Patient recruitment activities and enrollment continue across our other ongoing clinical trials evaluating vidutolimod, including:

A Phase 2 trial of vidutolimod in combination with nivolumab in anti-PD-1 refractory advanced melanoma, supported by a clinical collaboration with Bristol Myers Squibb.

A randomized Phase 2/3 trial of vidutolimod in combination with nivolumab vs. nivolumab monotherapy in first-line metastatic or unresectable melanoma, also supported by the clinical collaboration with Bristol Myers Squibb.

A Phase 2 trial of vidutolimod in combination with pembrolizumab in recurrent or metastatic squamous cell head and neck cancer.

Vidutolimod Anticipated 2022 Milestones

Phase 2 head and neck cancer trial—preliminary data on a subset of patients are anticipated in the second half of 2022.

Phase 2 non-melanoma skin cancer trial cohorts—preliminary data on a subset of patients are anticipated in the second half of 2022.

Full Year 2021 Financial Results

Research and development expenses (R&D): R&D expenses for the full year 2021 were $45.8 million, compared to $26.7 million for the same period in the prior year. This increase reflects a combined $6 million in milestone payments to Kuros Biosciences AG for achievement of patient dosing milestones in our trials, higher third-party CRO and manufacturing costs directly related to the vidutolimod clinical trials, and additional personnel and consulting costs associated with execution of the clinical trials.

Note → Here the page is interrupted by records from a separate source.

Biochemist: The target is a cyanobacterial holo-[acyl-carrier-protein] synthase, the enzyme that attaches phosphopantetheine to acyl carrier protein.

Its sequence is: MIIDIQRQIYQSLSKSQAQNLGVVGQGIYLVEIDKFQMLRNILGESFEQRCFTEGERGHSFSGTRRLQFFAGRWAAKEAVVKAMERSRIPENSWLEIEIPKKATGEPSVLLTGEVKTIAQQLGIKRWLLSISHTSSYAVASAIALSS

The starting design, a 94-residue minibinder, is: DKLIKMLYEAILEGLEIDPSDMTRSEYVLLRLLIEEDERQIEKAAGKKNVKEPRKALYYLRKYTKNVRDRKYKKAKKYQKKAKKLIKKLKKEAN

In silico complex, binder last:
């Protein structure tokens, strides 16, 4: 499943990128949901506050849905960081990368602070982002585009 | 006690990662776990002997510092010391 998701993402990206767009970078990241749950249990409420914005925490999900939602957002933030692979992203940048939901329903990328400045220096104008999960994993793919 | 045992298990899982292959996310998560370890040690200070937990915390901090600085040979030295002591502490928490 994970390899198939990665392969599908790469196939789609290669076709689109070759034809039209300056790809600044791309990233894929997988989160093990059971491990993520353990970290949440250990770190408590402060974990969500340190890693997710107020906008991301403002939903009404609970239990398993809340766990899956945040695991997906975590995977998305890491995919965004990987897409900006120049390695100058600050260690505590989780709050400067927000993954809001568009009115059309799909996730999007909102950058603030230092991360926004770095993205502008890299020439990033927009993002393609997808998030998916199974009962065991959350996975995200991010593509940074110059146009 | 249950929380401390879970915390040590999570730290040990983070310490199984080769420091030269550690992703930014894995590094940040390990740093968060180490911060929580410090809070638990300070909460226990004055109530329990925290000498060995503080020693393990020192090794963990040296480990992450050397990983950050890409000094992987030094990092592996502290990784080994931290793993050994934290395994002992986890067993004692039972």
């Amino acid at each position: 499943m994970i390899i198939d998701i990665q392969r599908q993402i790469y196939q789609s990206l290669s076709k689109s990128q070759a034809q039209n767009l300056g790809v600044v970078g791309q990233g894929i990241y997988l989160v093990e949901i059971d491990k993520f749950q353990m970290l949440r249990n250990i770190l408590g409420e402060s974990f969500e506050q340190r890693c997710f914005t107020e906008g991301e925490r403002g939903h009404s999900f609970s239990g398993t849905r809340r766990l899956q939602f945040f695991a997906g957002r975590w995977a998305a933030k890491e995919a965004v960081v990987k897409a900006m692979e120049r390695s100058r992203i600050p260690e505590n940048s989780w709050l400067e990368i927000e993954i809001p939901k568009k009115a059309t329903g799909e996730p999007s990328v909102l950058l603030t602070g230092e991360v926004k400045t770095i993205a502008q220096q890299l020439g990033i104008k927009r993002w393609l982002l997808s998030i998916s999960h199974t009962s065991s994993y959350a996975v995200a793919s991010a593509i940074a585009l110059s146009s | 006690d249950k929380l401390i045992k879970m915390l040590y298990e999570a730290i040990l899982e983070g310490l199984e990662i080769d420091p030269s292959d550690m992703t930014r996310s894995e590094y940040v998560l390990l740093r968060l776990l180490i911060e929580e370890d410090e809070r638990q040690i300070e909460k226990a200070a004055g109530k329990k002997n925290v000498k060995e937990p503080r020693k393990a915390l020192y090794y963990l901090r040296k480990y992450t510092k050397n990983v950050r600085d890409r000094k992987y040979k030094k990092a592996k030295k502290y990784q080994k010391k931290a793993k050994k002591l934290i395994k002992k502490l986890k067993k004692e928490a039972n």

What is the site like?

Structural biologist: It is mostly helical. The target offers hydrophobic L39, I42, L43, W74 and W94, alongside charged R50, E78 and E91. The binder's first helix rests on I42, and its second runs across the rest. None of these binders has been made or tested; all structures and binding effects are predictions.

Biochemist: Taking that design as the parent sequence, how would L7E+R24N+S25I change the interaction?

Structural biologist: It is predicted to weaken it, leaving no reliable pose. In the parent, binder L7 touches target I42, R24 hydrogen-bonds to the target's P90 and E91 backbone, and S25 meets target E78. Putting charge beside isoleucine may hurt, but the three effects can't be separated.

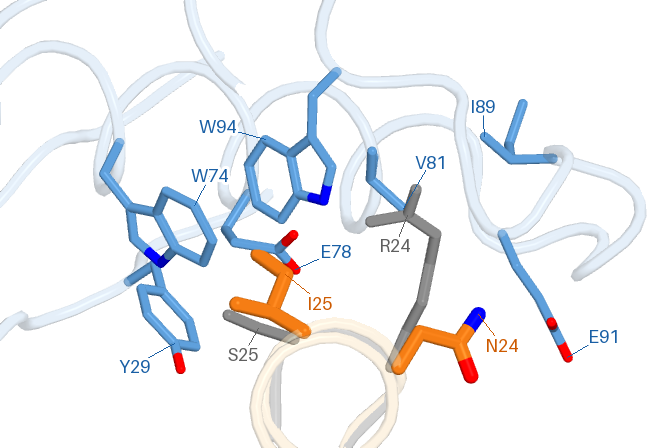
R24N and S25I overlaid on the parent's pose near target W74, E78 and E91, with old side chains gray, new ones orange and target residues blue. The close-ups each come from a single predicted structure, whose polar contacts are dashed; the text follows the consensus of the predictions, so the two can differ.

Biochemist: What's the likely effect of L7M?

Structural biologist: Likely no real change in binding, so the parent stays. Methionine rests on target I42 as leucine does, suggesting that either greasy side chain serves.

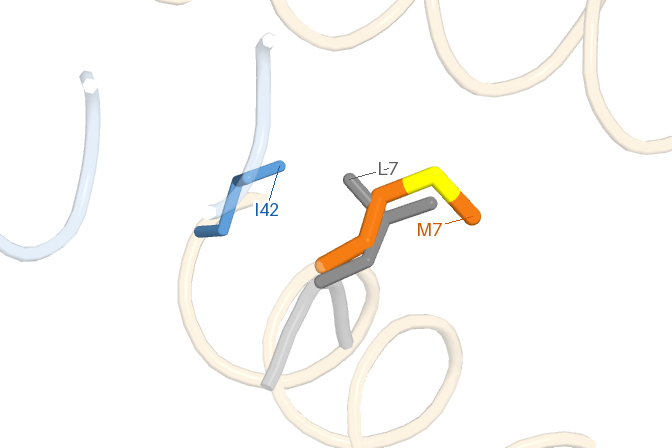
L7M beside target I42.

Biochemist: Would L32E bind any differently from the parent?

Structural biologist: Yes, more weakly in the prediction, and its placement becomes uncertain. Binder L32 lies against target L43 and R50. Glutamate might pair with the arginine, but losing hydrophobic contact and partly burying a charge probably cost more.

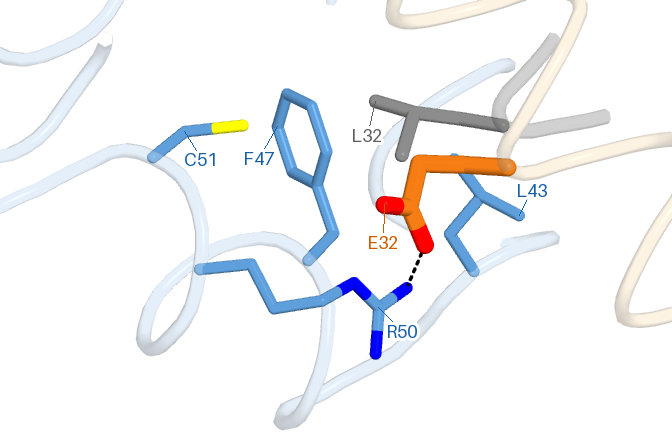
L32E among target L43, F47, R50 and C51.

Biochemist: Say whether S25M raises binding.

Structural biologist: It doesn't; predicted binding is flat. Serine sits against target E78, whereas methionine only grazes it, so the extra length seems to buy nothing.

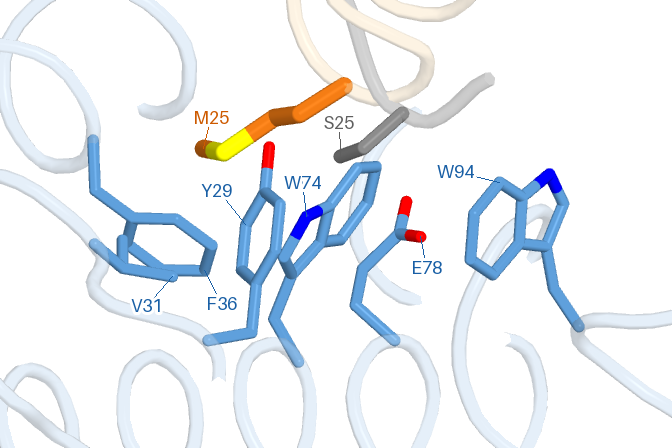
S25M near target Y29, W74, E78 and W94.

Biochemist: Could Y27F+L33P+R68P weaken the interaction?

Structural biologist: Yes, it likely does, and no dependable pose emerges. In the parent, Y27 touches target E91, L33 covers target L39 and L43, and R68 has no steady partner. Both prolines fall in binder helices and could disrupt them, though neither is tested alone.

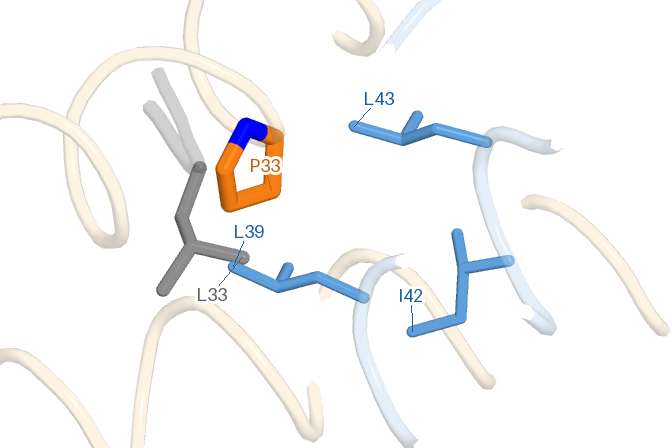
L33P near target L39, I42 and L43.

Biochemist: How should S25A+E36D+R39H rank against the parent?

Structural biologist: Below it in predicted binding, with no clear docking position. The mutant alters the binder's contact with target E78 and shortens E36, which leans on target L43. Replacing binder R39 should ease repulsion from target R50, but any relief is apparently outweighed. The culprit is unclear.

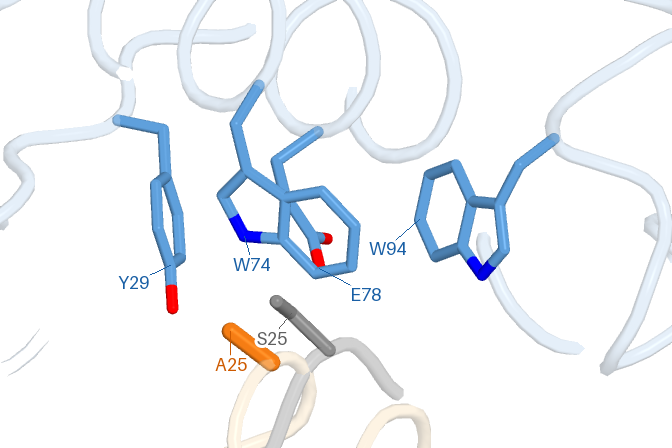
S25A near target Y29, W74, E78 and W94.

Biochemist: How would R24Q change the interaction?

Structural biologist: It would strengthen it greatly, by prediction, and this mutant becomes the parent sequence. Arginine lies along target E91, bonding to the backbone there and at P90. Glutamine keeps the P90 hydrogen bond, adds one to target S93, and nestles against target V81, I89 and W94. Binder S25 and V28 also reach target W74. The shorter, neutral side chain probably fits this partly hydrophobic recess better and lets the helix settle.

General and administration expenses (G&A): G&A expenses for the full year 2021 were $15.7 million, compared to $10.2 million for the same period in the prior year. This increase was primarily attributable to increases in personnel and operating expense to support Checkmate operating for a full year in 2021 as a publicly traded company.

Net loss: Net loss for the full year 2021 was $61.4 million, compared to $36.9 million for the prior year.

Cash, cash equivalents and investments: Cash, cash equivalents and available-for-sale investments were $70.9 million as of December 31, 2021.